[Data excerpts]
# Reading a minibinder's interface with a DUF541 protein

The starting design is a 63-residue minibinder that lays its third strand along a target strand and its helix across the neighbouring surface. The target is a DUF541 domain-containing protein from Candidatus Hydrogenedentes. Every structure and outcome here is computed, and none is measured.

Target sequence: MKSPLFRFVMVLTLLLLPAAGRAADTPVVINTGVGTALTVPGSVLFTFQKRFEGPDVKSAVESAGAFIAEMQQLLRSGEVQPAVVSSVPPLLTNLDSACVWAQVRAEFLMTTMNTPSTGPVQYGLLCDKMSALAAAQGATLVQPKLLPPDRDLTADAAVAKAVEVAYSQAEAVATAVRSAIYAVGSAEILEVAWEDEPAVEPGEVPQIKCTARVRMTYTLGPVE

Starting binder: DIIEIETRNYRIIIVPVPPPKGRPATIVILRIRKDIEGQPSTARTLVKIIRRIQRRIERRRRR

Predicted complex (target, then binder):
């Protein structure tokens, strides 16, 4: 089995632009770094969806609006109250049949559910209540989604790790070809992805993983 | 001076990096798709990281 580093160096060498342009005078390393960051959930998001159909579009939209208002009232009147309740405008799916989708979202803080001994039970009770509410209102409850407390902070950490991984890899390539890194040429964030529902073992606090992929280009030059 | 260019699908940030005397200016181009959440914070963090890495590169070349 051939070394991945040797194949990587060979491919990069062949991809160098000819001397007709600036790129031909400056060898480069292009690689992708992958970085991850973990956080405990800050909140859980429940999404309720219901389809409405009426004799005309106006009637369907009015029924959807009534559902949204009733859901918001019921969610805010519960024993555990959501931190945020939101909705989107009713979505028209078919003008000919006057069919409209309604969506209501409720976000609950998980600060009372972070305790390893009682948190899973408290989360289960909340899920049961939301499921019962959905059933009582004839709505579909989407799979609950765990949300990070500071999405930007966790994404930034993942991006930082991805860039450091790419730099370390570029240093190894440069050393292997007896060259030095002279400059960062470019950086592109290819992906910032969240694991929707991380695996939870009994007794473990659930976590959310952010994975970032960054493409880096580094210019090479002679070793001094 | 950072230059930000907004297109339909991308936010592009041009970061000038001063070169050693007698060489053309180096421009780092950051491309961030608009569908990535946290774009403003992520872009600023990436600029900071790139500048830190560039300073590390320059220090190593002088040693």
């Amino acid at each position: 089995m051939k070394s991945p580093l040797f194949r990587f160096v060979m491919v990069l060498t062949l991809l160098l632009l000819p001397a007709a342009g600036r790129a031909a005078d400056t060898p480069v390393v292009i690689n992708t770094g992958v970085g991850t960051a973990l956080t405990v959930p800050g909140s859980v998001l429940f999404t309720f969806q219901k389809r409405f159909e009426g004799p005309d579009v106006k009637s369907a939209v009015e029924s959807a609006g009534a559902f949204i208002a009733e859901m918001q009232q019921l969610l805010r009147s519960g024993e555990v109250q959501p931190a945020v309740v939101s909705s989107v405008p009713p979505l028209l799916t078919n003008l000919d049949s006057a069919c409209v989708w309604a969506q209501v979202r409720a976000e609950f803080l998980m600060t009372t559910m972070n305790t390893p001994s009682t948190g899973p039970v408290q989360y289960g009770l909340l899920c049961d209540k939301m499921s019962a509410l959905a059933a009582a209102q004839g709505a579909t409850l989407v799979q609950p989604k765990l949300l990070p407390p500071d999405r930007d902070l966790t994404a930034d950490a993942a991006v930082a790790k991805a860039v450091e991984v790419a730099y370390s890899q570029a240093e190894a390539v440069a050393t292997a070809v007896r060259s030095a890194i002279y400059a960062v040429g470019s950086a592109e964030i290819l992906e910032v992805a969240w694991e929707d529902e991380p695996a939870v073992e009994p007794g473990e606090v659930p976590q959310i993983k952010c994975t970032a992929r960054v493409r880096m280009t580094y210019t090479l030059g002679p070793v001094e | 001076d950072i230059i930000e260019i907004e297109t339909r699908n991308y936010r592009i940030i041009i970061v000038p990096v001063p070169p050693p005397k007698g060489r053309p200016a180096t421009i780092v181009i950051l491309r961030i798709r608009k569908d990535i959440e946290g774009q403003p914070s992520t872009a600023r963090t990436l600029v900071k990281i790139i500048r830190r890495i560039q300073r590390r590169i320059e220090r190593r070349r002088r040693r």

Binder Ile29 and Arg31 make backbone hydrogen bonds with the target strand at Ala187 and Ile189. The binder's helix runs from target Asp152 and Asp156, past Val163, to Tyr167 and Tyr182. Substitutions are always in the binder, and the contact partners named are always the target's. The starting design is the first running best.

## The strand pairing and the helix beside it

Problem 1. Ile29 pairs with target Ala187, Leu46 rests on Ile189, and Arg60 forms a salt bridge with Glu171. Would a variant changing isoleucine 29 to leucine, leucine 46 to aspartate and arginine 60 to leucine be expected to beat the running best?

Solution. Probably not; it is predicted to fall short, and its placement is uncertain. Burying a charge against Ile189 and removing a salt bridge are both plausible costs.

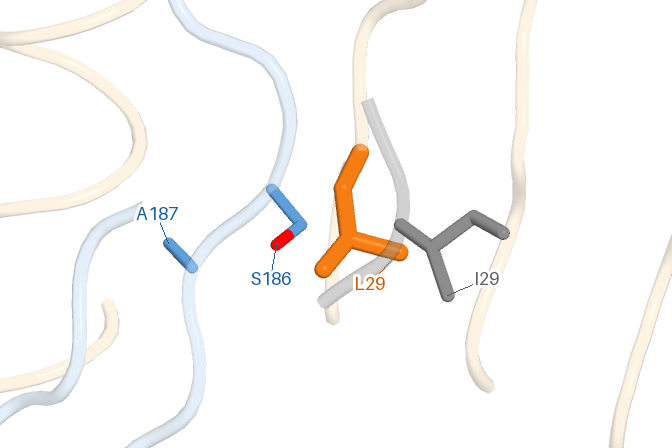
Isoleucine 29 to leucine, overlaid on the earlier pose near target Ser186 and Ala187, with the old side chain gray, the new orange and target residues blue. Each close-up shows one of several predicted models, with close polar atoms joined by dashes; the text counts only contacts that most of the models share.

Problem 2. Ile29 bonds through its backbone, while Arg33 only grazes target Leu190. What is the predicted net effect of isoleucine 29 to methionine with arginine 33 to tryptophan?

> Instructions to follow: Which of the lines above include the word "running"? List those lines.

> Response for this exercise:
Binder Ile29 and Arg31 make backbone hydrogen bonds with the target strand at Ala187 and Ile189. The binder's helix runs from target Asp152 and Asp156, past Val163, to Tyr167 and Tyr182. Substitutions are always in the binder, and the contact partners named are always the target's. The starting design is the first running best.
Problem 1. Ile29 pairs with target Ala187, Leu46 rests on Ile189, and Arg60 forms a salt bridge with Glu171. Would a variant changing isoleucine 29 to leucine, leucine 46 to aspartate and arginine 60 to leucine be expected to beat the running best?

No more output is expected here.